**EXERCISE GOAL**
Reproduce the entire listing exactly. Leave the pictures out.

*** Opening of DATASET RECORDS ***

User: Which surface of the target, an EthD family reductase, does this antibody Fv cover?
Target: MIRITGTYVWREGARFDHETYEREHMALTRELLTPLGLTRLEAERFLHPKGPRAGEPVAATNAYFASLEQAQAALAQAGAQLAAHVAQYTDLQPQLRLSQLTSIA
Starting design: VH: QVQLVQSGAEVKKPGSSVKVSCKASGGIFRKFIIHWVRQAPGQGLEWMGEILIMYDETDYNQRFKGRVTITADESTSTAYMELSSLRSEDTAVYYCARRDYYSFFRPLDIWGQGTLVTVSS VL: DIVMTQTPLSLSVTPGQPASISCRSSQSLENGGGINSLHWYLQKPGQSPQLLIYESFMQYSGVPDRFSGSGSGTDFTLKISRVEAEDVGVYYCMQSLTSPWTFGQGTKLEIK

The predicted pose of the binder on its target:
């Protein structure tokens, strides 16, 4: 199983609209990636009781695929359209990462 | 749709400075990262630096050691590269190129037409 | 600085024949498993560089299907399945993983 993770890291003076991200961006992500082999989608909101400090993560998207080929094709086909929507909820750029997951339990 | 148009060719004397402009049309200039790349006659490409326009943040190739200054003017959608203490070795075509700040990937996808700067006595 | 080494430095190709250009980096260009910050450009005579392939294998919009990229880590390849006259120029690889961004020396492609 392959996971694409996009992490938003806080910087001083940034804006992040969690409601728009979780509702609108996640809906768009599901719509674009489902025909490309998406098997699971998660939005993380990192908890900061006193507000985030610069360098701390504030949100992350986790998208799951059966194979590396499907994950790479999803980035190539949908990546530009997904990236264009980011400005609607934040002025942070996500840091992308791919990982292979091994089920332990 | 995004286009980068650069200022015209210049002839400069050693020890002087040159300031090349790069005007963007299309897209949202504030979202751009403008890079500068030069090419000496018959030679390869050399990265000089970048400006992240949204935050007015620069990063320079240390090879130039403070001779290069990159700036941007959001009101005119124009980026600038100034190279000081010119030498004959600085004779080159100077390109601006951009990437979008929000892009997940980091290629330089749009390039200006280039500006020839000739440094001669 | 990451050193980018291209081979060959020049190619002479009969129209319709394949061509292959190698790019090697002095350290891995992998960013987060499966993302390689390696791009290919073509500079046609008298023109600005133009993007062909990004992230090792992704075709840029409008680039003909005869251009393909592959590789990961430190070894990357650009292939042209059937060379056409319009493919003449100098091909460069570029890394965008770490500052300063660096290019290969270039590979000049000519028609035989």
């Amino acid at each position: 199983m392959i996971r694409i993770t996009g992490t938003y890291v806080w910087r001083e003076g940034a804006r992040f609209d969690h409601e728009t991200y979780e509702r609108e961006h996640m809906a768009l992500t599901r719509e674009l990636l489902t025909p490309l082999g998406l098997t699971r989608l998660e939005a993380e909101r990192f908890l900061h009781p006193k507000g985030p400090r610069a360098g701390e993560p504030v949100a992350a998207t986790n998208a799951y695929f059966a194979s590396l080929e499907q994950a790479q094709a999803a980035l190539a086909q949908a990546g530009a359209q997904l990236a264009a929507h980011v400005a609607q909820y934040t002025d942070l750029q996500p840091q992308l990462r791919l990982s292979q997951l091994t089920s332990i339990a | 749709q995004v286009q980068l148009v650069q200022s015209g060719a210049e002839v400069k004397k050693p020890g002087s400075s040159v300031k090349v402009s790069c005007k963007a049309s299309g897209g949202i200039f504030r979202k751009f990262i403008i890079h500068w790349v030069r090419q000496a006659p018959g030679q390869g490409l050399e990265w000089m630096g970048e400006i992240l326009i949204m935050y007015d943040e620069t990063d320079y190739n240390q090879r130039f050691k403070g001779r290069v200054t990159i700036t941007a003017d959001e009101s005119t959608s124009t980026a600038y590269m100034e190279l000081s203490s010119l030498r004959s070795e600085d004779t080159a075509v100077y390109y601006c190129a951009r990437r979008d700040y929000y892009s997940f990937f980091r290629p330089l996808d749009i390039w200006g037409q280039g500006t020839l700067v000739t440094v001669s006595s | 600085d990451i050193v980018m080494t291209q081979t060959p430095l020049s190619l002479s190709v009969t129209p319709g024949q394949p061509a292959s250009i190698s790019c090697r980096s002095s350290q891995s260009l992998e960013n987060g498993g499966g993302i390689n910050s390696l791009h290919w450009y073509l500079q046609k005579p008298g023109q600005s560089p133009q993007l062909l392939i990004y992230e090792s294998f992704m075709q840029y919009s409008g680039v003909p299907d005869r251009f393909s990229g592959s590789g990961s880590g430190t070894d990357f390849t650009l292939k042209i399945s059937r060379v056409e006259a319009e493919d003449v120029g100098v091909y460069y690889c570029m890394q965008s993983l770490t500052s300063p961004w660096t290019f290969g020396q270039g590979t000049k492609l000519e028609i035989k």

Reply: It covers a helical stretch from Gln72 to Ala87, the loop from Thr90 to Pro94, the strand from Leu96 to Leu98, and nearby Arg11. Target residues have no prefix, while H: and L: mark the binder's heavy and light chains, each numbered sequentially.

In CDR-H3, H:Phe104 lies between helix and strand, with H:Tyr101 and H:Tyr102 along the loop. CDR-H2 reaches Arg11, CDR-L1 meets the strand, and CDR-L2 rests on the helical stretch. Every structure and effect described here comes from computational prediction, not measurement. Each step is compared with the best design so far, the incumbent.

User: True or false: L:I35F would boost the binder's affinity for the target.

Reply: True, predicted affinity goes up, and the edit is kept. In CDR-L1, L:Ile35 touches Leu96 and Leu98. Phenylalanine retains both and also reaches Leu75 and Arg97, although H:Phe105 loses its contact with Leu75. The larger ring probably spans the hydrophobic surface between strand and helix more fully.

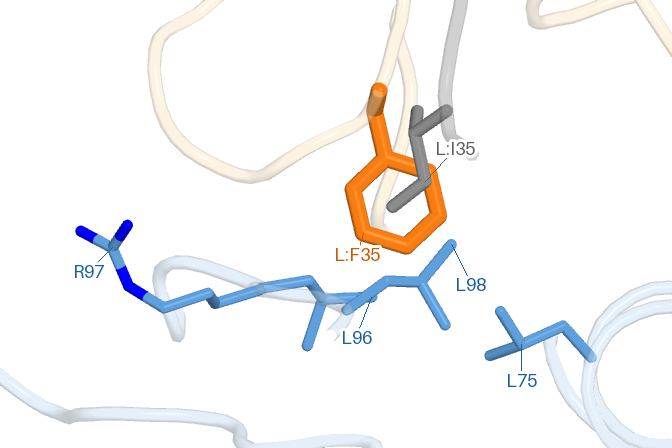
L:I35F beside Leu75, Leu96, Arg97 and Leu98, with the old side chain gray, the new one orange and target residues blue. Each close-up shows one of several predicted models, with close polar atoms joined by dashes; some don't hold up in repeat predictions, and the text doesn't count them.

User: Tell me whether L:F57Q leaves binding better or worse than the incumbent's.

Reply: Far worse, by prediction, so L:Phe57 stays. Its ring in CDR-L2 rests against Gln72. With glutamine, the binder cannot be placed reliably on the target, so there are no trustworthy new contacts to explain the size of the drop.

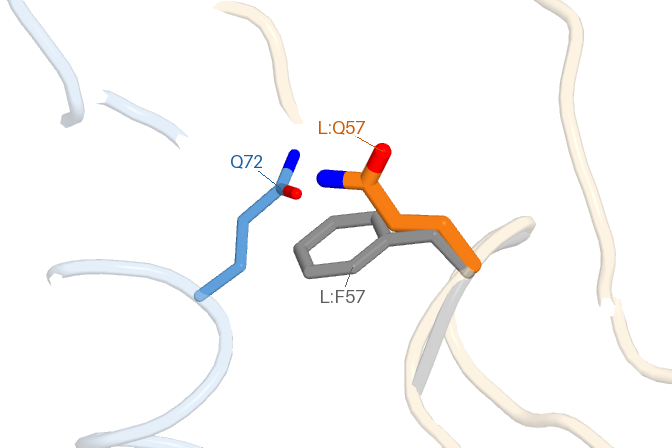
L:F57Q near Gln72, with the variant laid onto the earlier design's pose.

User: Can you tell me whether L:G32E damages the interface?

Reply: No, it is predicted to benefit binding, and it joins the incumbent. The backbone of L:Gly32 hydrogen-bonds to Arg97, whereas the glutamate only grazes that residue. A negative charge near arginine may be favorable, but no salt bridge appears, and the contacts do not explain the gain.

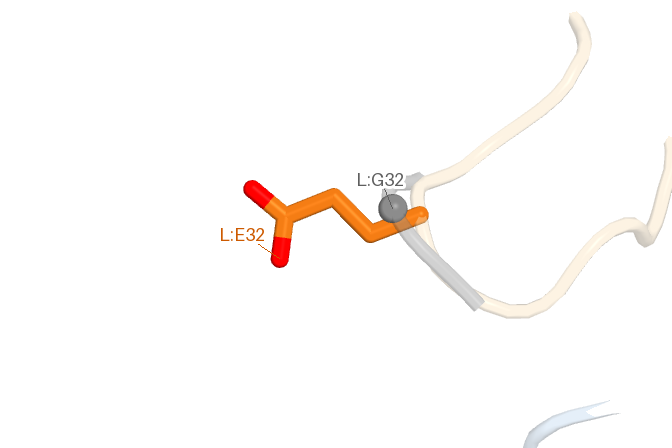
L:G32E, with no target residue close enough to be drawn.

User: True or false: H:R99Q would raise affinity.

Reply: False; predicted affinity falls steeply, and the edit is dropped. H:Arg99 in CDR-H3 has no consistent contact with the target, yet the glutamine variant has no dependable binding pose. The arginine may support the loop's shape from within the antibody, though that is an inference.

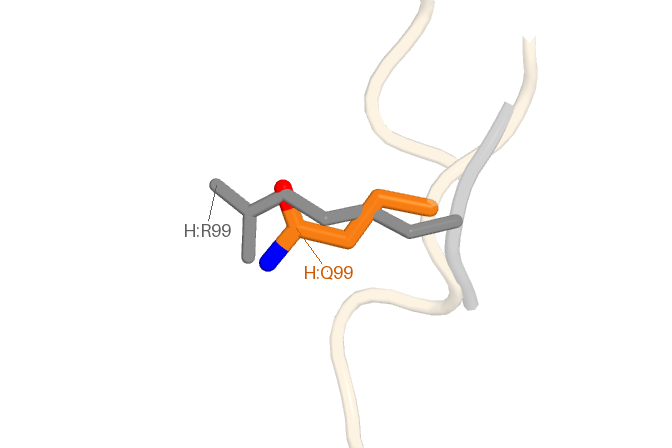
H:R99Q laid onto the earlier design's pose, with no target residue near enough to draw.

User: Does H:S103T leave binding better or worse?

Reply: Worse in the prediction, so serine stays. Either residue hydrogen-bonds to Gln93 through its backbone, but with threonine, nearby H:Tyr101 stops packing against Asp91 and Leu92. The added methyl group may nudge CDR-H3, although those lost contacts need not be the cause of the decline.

*** Close of DATASET RECORDS ***

**RESPONSE TO THIS EXERCISE**
User: Which surface of the target, an EthD family reductase, does this antibody Fv cover?
Target: MIRITGTYVWREGARFDHETYEREHMALTRELLTPLGLTRLEAERFLHPKGPRAGEPVAATNAYFASLEQAQAALAQAGAQLAAHVAQYTDLQPQLRLSQLTSIA
Starting design: VH: QVQLVQSGAEVKKPGSSVKVSCKASGGIFRKFIIHWVRQAPGQGLEWMGEILIMYDETDYNQRFKGRVTITADESTSTAYMELSSLRSEDTAVYYCARRDYYSFFRPLDIWGQGTLVTVSS VL: DIVMTQTPLSLSVTPGQPASISCRSSQSLENGGGINSLHWYLQKPGQSPQLLIYESFMQYSGVPDRFSGSGSGTDFTLKISRVEAEDVGVYYCMQSLTSPWTFGQGTKLEIK

The predicted pose of the binder on its target:
């Protein structure tokens, strides 16, 4: 199983609209990636009781695929359209990462 | 749709400075990262630096050691590269190129037409 | 600085024949498993560089299907399945993983 993770890291003076991200961006992500082999989608909101400090993560998207080929094709086909929507909820750029997951339990 | 148009060719004397402009049309200039790349006659490409326009943040190739200054003017959608203490070795075509700040990937996808700067006595 | 080494430095190709250009980096260009910050450009005579392939294998919009990229880590390849006259120029690889961004020396492609 392959996971694409996009992490938003806080910087001083940034804006992040969690409601728009979780509702609108996640809906768009599901719509674009489902025909490309998406098997699971998660939005993380990192908890900061006193507000985030610069360098701390504030949100992350986790998208799951059966194979590396499907994950790479999803980035190539949908990546530009997904990236264009980011400005609607934040002025942070996500840091992308791919990982292979091994089920332990 | 995004286009980068650069200022015209210049002839400069050693020890002087040159300031090349790069005007963007299309897209949202504030979202751009403008890079500068030069090419000496018959030679390869050399990265000089970048400006992240949204935050007015620069990063320079240390090879130039403070001779290069990159700036941007959001009101005119124009980026600038100034190279000081010119030498004959600085004779080159100077390109601006951009990437979008929000892009997940980091290629330089749009390039200006280039500006020839000739440094001669 | 990451050193980018291209081979060959020049190619002479009969129209319709394949061509292959190698790019090697002095350290891995992998960013987060499966993302390689390696791009290919073509500079046609008298023109600005133009993007062909990004992230090792992704075709840029409008680039003909005869251009393909592959590789990961430190070894990357650009292939042209059937060379056409319009493919003449100098091909460069570029890394965008770490500052300063660096290019290969270039590979000049000519028609035989």
């Amino acid at each position: 199983m392959i996971r694409i993770t996009g992490t938003y890291v806080w910087r001083e003076g940034a804006r992040f609209d969690h409601e728009t991200y979780e509702r609108e961006h996640m809906a768009l992500t599901r719509e674009l990636l489902t025909p490309l082999g998406l098997t699971r989608l998660e939005a993380e909101r990192f908890l900061h009781p006193k507000g985030p400090r610069a360098g701390e993560p504030v949100a992350a998207t986790n998208a799951y695929f059966a194979s590396l080929e499907q994950a790479q094709a999803a980035l190539a086909q949908a990546g530009a359209q997904l990236a264009a929507h980011v400005a609607q909820y934040t002025d942070l750029q996500p840091q992308l990462r791919l990982s292979q997951l091994t089920s332990i339990a | 749709q995004v286009q980068l148009v650069q200022s015209g060719a210049e002839v400069k004397k050693p020890g002087s400075s040159v300031k090349v402009s790069c005007k963007a049309s299309g897209g949202i200039f504030r979202k751009f990262i403008i890079h500068w790349v030069r090419q000496a006659p018959g030679q390869g490409l050399e990265w000089m630096g970048e400006i992240l326009i949204m935050y007015d943040e620069t990063d320079y190739n240390q090879r130039f050691k403070g001779r290069v200054t990159i700036t941007a003017d959001e009101s005119t959608s124009t980026a600038y590269m100034e190279l000081s203490s010119l030498r004959s070795e600085d004779t080159a075509v100077y390109y601006c190129a951009r990437r979008d700040y929000y892009s997940f990937f980091r290629p330089l996808d749009i390039w200006g037409q280039g500006t020839l700067v000739t440094v001669s006595s | 600085d990451i050193v980018m080494t291209q081979t060959p430095l020049s190619l002479s190709v009969t129209p319709g024949q394949p061509a292959s250009i190698s790019c090697r980096s002095s350290q891995s260009l992998e960013n987060g498993g499966g993302i390689n910050s390696l791009h290919w450009y073509l500079q046609k005579p008298g023109q600005s560089p133009q993007l062909l392939i990004y992230e090792s294998f992704m075709q840029y919009s409008g680039v003909p299907d005869r251009f393909s990229g592959s590789g990961s880590g430190t070894d990357f390849t650009l292939k042209i399945s059937r060379v056409e006259a319009e493919d003449v120029g100098v091909y460069y690889c570029m890394q965008s993983l770490t500052s300063p961004w660096t290019f290969g020396q270039g590979t000049k492609l000519e028609i035989k």

Reply: It covers a helical stretch from Gln72 to Ala87, the loop from Thr90 to Pro94, the strand from Leu96 to Leu98, and nearby Arg11. Target residues have no prefix, while H: and L: mark the binder's heavy and light chains, each numbered sequentially.

In CDR-H3, H:Phe104 lies between helix and strand, with H:Tyr101 and H:Tyr102 along the loop. CDR-H2 reaches Arg11, CDR-L1 meets the strand, and CDR-L2 rests on the helical stretch. Every structure and effect described here comes from computational prediction, not measurement. Each step is compared with the best design so far, the incumbent.

User: True or false: L:I35F would boost the binder's affinity for the target.

Reply: True, predicted affinity goes up, and the edit is kept. In CDR-L1, L:Ile35 touches Leu96 and Leu98. Phenylalanine retains both and also reaches Leu75 and Arg97, although H:Phe105 loses its contact with Leu75. The larger ring probably spans the hydrophobic surface between strand and helix more fully.

L:I35F beside Leu75, Leu96, Arg97 and Leu98, with the old side chain gray, the new one orange and target residues blue. Each close-up shows one of several predicted models, with close polar atoms joined by dashes; some don't hold up in repeat predictions, and the text doesn't count them.

User: Tell me whether L:F57Q leaves binding better or worse than the incumbent's.

Reply: Far worse, by prediction, so L:Phe57 stays. Its ring in CDR-L2 rests against Gln72. With glutamine, the binder cannot be placed reliably on the target, so there are no trustworthy new contacts to explain the size of the drop.

L:F57Q near Gln72, with the variant laid onto the earlier design's pose.

User: Can you tell me whether L:G32E damages the interface?

Reply: No, it is predicted to benefit binding, and it joins the incumbent. The backbone of L:Gly32 hydrogen-bonds to Arg97, whereas the glutamate only grazes that residue. A negative charge near arginine may be favorable, but no salt bridge appears, and the contacts do not explain the gain.

L:G32E, with no target residue close enough to be drawn.

User: True or false: H:R99Q would raise affinity.

Reply: False; predicted affinity falls steeply, and the edit is dropped. H:Arg99 in CDR-H3 has no consistent contact with the target, yet the glutamine variant has no dependable binding pose. The arginine may support the loop's shape from within the antibody, though that is an inference.

H:R99Q laid onto the earlier design's pose, with no target residue near enough to draw.

User: Does H:S103T leave binding better or worse?

Reply: Worse in the prediction, so serine stays. Either residue hydrogen-bonds to Gln93 through its backbone, but with threonine, nearby H:Tyr101 stops packing against Asp91 and Leu92. The added methyl group may nudge CDR-H3, although those lost contacts need not be the cause of the decline.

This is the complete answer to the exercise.